CLICK HERE TO VIEW THE 15-SECOND 9-1-1 CINEMA COMMERCIAL.
IT MAY TAKE 60 SECONDS OR MORE TO DOWNLOAD: http://911.org/video/911-edu-ENG-15-Final.mov
“The focus of National 9-1-1 Education Month is to reach children, seniors and the general public with essential information that will help them obtain aid in an emergency. Cinema ads reach these audiences in an efficient, affordable way,” said Lavergne Schwender, executive director of GHC 9-1-1. “We join other 9-1-1 agencies throughout Texas and the U.S., as well as the National Emergency Number Association (NENA), in this effort.”
The GHC “Know the Phone You Own” campaign has three key messages:
1. When calling 9-1-1, first give your location (spell street names and describe landmarks). Over
70% of calls to 9-1-1 are from cell phones that may not tell 9-1-1 call takers the exact location of the caller.

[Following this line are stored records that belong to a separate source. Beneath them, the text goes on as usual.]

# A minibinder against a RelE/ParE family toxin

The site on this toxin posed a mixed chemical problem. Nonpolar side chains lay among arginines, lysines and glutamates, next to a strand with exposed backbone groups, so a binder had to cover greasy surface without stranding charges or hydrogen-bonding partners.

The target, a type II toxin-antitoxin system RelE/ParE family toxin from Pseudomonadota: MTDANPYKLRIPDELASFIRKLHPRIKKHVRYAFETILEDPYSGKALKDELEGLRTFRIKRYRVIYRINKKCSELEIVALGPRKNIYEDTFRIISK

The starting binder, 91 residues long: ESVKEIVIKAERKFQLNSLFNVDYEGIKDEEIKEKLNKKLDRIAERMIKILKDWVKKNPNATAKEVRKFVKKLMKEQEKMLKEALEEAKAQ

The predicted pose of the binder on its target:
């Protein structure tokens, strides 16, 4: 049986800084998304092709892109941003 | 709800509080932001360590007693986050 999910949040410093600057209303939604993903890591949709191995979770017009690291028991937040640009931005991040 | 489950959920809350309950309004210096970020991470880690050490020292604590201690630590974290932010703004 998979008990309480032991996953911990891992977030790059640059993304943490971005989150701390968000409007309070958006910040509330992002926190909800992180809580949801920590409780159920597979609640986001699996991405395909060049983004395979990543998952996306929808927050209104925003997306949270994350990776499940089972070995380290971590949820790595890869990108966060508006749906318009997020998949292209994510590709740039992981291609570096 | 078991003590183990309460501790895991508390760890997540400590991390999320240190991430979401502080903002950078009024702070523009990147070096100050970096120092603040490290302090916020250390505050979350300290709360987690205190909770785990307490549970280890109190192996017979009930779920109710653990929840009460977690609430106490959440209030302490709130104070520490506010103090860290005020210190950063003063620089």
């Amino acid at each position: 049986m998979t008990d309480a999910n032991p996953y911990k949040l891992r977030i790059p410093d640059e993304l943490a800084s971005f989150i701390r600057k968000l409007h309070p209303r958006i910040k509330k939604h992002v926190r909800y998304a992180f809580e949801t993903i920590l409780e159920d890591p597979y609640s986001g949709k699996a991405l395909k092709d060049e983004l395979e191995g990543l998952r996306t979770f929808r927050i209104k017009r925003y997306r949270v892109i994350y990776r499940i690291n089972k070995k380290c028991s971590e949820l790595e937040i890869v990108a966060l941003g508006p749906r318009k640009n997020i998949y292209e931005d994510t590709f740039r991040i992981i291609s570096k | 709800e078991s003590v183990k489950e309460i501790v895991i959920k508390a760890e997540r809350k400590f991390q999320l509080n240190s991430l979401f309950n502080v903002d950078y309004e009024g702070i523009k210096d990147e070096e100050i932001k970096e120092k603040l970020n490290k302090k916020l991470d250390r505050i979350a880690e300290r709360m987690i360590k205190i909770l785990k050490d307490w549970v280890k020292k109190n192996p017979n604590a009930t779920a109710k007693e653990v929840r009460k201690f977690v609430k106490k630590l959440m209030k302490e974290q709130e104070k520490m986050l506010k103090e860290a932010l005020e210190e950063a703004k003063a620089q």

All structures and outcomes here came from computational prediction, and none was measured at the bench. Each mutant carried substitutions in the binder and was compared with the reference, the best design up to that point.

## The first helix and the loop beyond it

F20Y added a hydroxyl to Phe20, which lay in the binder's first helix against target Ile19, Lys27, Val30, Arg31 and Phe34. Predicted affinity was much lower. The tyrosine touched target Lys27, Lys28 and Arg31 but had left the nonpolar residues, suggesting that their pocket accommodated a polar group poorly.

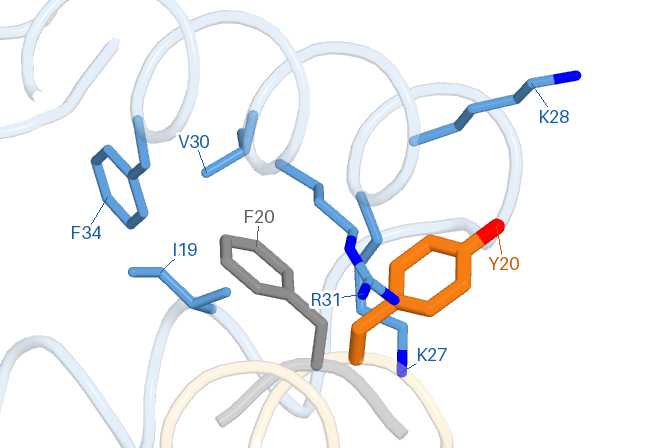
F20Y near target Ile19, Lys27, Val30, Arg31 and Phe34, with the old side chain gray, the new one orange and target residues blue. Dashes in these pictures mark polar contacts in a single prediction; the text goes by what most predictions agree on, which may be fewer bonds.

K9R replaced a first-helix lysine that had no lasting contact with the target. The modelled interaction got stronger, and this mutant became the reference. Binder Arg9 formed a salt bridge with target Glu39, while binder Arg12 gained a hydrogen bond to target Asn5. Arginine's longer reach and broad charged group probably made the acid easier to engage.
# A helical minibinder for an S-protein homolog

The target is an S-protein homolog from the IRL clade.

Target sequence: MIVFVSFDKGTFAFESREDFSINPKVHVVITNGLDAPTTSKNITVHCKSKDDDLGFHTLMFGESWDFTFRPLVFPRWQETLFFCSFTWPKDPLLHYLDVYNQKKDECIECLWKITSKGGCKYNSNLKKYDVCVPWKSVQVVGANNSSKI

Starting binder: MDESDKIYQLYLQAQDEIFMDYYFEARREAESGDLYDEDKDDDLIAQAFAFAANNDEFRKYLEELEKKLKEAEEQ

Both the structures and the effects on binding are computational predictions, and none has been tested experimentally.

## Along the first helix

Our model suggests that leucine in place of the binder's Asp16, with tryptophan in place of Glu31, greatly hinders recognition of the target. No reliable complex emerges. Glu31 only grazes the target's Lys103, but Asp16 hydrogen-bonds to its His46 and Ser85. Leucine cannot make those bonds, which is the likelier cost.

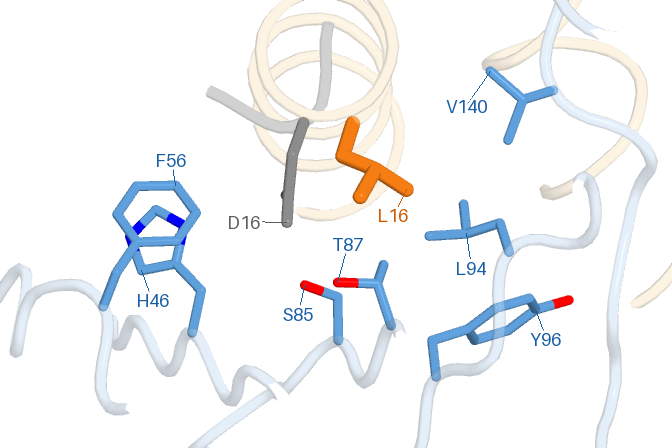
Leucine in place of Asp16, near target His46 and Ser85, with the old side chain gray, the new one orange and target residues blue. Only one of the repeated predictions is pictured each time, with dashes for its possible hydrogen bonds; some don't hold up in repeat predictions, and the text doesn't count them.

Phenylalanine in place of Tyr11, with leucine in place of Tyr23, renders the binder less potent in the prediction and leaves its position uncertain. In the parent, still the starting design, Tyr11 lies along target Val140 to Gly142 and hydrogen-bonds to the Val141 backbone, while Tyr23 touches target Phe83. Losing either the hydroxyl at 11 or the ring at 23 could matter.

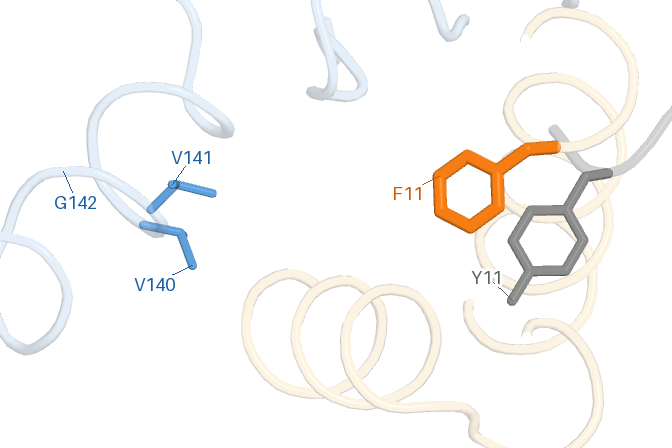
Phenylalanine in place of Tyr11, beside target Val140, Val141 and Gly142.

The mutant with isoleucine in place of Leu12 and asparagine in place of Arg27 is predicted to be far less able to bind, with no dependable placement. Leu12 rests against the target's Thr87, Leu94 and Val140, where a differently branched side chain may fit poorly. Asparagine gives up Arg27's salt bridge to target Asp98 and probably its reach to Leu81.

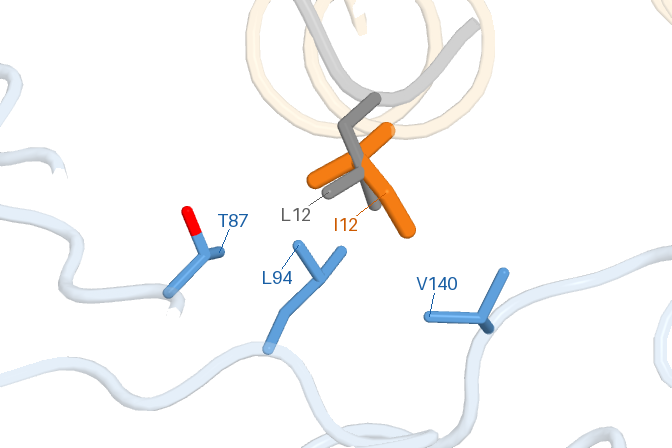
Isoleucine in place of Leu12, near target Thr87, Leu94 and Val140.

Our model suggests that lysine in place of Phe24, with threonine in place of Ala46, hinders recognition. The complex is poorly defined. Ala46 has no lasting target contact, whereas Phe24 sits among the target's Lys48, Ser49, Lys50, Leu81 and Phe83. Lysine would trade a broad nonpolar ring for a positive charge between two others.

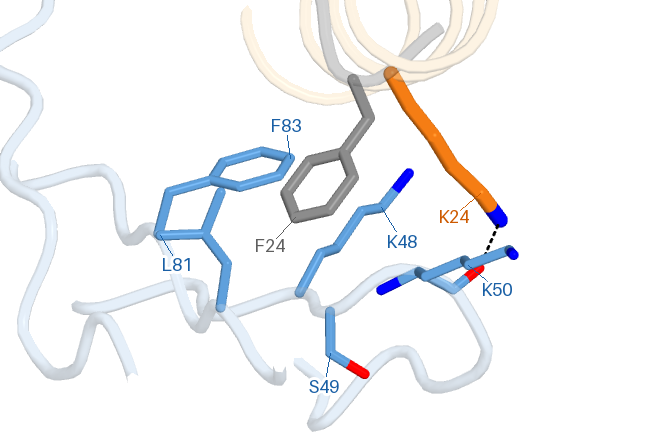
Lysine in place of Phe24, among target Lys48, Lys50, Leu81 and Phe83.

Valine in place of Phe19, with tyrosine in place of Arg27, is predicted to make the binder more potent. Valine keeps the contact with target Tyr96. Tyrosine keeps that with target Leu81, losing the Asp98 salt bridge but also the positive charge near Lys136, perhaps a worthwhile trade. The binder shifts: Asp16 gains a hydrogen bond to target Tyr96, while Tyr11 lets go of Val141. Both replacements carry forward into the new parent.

VoIP (Internet) phones and office phones have the same limitations and may not tell 9-1-1 call takers which suite within an office building needs emergency assistance.
2. Only call 9-1-1 for true emergencies.
Records show that as many as 30% of 9-1-1 calls are for non-emergencies, which require additional call taker, tie up emergency vehicles and inflate the cost to run the 9-1-1 system. Examples of nonemergency calls are: to request a ride to the doctor, report stolen property or a crime that happened in the past, request help for a broken pipe, or order an ambulance for a non-life-threatening illness.
3. 9-1-1 cannot receive texts.
This is a critical message especially for “tween” callers who send text messages even more than they phone. Texting may be an effective rescue tool in the future, but the technology is not currently available.
“The mass media public education we do each year has proven to be very effective in controlling inappropriate calls and aiding us in delivering emergency service as efficiently and effectively as possible,” said Sonya Lopez-Clauson, GHC 9-1-1 public information officer. “We are excited to add cinema advertising year and we will monitor its success very carefully.”
*National 9-1-1 Education Month was endorsed by Congress in March 2008 in order to educate children, seniors, and the general public about the importance of and the appropriate use of 9-1-1.